• [WHAT YOU ARE ASKED TO DO]
Every line below between the one holding "Five side chains" and the one holding "The two are", inclusive, should be copied exactly, and no other line.

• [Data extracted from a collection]
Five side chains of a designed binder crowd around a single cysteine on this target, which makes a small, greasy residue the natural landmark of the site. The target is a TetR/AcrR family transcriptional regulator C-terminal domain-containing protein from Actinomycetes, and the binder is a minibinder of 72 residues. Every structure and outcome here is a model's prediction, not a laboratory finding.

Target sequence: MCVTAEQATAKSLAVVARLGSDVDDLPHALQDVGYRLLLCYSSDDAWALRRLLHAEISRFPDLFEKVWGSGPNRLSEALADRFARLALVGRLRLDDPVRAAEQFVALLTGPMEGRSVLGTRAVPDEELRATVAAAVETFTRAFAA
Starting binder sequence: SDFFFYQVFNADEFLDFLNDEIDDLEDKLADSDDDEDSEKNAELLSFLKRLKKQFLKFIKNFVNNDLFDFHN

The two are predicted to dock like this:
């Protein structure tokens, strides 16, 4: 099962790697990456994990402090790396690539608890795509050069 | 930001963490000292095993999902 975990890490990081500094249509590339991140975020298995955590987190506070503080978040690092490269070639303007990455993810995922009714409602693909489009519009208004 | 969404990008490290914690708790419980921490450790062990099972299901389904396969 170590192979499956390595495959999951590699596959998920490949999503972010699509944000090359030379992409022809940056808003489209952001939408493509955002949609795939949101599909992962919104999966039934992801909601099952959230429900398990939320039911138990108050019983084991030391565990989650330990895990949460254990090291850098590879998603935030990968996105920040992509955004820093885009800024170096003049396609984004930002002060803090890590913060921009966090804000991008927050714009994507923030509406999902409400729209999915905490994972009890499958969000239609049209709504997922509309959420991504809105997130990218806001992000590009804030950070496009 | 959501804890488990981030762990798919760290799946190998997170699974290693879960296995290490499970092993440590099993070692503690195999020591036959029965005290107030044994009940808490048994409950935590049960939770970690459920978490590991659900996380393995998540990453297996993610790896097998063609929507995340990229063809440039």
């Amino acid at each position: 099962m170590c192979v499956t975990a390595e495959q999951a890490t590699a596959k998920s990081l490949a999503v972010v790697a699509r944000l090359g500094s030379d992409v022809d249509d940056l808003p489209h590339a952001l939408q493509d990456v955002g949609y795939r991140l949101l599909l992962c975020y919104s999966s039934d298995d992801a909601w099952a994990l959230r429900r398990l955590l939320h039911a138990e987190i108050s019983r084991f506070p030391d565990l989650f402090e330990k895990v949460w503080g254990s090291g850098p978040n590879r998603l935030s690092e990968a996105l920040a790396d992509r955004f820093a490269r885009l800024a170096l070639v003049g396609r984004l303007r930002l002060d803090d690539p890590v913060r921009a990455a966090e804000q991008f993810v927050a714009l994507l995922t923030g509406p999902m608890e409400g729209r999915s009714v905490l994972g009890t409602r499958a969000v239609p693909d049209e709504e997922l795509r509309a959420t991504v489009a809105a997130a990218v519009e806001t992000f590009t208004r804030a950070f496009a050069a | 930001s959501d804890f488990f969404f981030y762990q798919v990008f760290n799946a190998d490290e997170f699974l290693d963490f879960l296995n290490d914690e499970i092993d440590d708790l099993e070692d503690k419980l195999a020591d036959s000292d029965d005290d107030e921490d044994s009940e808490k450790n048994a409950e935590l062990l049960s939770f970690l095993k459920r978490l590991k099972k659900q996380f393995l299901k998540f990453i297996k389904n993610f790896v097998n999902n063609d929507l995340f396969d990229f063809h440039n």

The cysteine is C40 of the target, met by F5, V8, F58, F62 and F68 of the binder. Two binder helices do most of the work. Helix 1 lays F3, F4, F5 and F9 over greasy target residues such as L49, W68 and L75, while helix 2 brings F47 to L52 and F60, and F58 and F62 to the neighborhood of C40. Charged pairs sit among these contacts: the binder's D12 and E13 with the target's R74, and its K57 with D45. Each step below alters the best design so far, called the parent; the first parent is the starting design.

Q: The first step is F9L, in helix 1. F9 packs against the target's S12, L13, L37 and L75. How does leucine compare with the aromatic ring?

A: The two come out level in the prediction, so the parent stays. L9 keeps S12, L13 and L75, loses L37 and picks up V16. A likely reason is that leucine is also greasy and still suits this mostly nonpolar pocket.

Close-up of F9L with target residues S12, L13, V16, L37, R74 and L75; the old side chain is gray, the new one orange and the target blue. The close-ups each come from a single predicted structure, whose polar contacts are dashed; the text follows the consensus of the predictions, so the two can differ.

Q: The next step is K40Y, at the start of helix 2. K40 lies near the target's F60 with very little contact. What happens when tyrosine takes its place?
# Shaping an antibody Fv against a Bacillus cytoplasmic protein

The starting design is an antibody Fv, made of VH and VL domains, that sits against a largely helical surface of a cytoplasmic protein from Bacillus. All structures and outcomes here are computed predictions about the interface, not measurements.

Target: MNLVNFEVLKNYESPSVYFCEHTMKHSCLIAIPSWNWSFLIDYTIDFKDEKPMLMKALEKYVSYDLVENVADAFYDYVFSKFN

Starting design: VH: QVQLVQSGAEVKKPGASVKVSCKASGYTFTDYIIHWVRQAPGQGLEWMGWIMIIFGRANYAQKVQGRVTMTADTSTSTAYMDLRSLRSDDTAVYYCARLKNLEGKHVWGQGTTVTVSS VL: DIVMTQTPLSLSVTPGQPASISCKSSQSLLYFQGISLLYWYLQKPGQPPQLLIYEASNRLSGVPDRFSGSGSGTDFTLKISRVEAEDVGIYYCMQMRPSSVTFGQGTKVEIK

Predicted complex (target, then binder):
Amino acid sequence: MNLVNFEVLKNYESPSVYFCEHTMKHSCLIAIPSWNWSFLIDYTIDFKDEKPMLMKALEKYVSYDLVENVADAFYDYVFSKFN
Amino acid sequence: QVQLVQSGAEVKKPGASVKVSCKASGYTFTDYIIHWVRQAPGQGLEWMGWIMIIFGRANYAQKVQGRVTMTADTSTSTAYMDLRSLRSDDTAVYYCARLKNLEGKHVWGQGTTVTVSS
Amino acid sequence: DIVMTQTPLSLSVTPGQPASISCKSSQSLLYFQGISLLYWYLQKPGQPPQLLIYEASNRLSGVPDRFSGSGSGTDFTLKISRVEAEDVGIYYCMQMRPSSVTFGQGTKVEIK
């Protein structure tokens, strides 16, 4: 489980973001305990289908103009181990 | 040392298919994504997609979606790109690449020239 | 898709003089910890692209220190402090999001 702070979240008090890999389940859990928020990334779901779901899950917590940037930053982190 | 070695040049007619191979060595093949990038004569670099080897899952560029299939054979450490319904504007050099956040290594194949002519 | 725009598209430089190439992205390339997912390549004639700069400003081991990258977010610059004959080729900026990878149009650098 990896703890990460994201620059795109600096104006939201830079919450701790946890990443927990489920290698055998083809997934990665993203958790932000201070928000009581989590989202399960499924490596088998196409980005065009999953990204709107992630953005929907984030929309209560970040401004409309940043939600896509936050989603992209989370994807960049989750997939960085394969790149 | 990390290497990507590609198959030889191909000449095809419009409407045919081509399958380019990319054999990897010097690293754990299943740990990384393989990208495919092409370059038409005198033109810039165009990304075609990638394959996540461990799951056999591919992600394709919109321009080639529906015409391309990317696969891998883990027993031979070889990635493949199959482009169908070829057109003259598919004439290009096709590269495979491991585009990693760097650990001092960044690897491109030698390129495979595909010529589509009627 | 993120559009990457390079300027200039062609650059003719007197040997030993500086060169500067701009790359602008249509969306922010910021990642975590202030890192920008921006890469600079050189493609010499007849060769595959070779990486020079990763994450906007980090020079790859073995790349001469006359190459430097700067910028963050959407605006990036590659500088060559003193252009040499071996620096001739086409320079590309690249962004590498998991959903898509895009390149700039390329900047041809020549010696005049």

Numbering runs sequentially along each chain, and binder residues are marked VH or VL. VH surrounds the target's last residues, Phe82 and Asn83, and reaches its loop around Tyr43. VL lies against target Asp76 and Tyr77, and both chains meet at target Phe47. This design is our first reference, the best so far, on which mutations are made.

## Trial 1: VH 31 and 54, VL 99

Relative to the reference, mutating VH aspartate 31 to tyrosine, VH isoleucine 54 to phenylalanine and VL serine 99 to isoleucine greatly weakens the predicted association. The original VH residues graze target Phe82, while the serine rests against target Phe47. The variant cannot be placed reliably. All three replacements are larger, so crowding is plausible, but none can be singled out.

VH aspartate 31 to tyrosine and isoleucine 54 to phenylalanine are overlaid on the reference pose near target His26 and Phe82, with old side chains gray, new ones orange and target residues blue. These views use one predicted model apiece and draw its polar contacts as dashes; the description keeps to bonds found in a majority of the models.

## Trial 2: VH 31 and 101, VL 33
...
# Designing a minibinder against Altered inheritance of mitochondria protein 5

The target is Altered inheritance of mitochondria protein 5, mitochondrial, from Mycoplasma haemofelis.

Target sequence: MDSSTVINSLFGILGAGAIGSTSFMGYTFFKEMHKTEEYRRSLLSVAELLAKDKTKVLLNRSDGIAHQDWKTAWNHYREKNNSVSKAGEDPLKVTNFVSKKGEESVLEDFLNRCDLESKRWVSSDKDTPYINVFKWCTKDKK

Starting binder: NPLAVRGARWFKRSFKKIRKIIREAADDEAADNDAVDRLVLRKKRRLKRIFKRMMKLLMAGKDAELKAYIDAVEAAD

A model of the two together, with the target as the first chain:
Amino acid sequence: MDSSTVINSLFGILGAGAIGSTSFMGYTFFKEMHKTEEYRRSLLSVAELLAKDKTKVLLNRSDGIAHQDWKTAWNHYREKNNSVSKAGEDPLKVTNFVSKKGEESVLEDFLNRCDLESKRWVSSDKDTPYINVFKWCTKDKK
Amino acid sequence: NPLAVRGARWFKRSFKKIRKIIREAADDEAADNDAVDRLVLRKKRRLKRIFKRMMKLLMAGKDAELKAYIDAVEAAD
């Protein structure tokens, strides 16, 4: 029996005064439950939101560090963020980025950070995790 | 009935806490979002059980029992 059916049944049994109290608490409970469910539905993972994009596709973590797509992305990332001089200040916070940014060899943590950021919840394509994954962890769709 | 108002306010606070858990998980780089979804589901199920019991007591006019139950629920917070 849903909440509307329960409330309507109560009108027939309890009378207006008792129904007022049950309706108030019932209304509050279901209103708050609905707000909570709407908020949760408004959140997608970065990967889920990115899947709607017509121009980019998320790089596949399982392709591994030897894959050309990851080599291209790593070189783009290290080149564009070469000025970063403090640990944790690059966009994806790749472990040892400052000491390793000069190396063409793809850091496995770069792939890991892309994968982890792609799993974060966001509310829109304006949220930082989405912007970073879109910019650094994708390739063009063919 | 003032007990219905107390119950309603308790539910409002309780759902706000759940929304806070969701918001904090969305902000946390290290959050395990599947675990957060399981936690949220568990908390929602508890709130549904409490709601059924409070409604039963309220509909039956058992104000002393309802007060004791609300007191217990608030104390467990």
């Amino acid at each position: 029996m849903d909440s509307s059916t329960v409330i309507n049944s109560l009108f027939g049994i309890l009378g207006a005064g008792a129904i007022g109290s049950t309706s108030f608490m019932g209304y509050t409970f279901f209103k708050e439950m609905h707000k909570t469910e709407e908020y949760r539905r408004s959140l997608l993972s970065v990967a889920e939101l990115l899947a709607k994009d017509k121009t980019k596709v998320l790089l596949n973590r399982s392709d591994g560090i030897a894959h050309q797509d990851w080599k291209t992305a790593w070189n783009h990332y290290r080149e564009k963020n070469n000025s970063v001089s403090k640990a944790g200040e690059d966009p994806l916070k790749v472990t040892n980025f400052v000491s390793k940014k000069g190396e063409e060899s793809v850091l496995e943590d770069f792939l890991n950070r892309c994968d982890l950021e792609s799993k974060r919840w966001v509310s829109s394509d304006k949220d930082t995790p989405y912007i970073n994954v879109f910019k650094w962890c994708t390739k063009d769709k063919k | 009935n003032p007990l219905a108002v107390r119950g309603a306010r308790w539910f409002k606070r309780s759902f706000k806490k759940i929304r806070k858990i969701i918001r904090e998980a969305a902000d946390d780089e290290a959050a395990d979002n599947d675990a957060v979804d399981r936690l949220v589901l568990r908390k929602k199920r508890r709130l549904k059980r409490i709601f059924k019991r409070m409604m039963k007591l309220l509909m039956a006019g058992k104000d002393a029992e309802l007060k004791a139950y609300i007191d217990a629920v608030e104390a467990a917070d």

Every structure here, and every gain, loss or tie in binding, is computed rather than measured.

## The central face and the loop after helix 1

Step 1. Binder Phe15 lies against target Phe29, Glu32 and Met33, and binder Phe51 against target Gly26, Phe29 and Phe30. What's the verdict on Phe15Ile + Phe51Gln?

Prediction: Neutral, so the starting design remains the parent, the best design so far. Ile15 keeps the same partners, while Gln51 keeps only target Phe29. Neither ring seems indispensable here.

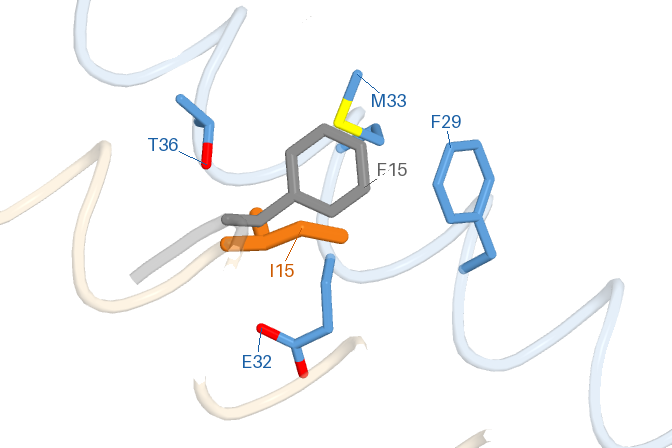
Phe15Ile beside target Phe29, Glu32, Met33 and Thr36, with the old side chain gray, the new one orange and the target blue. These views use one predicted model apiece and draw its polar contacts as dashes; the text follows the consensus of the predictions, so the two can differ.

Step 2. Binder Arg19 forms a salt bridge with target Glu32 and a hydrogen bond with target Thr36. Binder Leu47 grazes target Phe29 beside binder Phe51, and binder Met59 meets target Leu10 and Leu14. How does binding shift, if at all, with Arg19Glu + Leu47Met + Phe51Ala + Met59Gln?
==
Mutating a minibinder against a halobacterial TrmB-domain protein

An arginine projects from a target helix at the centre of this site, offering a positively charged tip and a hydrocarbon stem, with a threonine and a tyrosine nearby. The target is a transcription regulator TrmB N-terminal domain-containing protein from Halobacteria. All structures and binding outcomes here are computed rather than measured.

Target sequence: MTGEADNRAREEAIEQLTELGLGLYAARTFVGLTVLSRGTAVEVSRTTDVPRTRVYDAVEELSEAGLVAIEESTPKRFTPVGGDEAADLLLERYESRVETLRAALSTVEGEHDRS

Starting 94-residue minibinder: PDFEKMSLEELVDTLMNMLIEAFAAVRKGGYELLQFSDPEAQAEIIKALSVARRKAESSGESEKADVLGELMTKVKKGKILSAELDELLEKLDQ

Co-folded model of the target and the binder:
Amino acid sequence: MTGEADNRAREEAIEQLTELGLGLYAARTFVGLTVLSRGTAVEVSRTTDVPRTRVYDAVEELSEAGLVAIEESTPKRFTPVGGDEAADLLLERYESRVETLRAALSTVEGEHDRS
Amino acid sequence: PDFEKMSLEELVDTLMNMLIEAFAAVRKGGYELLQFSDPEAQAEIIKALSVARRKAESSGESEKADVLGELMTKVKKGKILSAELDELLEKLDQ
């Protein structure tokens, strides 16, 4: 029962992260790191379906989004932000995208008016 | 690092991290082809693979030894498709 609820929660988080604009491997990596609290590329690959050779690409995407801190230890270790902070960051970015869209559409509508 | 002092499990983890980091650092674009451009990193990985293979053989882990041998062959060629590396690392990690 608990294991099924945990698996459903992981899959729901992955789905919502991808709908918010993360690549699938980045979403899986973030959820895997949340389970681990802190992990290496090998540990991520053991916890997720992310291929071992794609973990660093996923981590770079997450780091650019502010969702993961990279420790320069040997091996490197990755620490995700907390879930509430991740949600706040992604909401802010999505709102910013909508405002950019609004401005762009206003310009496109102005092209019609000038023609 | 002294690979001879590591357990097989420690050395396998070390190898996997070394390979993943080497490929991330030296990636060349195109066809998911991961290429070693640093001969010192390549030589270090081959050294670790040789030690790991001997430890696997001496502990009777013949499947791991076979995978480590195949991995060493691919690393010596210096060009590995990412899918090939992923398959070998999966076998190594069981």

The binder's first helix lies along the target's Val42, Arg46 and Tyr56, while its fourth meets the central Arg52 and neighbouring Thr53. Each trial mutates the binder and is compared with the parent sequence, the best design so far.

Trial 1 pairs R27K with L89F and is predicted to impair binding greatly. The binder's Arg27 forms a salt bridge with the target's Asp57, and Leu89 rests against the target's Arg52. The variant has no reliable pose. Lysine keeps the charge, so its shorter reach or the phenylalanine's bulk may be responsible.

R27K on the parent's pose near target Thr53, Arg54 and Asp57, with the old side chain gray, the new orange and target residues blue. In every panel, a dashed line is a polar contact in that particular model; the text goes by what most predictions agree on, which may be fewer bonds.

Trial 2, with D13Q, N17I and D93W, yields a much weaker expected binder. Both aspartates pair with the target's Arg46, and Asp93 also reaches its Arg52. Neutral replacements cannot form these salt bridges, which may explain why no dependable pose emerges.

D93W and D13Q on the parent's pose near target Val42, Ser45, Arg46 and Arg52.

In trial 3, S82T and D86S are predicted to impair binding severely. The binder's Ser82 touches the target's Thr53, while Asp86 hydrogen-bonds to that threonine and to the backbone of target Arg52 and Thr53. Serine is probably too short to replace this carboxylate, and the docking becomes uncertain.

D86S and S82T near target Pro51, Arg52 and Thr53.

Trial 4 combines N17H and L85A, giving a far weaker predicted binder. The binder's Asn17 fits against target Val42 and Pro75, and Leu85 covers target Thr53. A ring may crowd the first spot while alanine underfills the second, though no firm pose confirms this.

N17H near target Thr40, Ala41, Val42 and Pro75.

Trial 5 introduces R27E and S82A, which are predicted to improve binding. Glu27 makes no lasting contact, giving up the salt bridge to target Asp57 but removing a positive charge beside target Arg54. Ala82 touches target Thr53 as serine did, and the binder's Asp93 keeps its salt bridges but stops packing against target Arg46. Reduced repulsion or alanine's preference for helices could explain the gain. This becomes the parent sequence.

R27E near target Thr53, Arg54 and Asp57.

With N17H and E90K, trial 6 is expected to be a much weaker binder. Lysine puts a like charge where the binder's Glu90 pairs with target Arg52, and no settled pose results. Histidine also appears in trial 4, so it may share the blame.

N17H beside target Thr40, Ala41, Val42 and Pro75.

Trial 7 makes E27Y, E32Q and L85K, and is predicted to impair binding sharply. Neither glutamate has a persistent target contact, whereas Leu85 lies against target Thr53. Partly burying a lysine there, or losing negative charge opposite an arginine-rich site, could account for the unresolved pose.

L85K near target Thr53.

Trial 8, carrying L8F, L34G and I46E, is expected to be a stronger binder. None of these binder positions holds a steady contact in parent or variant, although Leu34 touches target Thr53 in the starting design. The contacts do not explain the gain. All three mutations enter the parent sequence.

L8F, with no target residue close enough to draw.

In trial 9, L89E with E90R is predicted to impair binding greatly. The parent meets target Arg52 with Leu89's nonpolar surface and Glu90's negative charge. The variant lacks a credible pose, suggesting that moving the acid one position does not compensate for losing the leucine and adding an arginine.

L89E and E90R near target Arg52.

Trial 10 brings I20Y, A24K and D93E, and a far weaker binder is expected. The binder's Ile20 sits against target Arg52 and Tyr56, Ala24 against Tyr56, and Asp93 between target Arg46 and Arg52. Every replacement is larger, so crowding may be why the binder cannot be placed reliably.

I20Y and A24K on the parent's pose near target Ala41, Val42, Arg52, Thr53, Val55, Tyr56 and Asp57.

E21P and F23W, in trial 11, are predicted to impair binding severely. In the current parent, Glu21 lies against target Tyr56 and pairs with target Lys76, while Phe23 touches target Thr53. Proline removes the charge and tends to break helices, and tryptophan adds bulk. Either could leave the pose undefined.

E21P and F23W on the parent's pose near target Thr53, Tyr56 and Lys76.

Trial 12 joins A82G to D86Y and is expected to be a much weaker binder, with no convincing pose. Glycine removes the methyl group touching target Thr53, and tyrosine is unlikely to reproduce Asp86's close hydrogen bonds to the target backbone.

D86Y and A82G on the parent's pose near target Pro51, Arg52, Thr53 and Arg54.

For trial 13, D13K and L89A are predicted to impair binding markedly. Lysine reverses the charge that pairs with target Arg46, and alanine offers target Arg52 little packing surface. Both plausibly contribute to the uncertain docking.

• [TASK SOLUTION]
Five side chains of a designed binder crowd around a single cysteine on this target, which makes a small, greasy residue the natural landmark of the site. The target is a TetR/AcrR family transcriptional regulator C-terminal domain-containing protein from Actinomycetes, and the binder is a minibinder of 72 residues. Every structure and outcome here is a model's prediction, not a laboratory finding.

Target sequence: MCVTAEQATAKSLAVVARLGSDVDDLPHALQDVGYRLLLCYSSDDAWALRRLLHAEISRFPDLFEKVWGSGPNRLSEALADRFARLALVGRLRLDDPVRAAEQFVALLTGPMEGRSVLGTRAVPDEELRATVAAAVETFTRAFAA
Starting binder sequence: SDFFFYQVFNADEFLDFLNDEIDDLEDKLADSDDDEDSEKNAELLSFLKRLKKQFLKFIKNFVNNDLFDFHN

The two are predicted to dock like this:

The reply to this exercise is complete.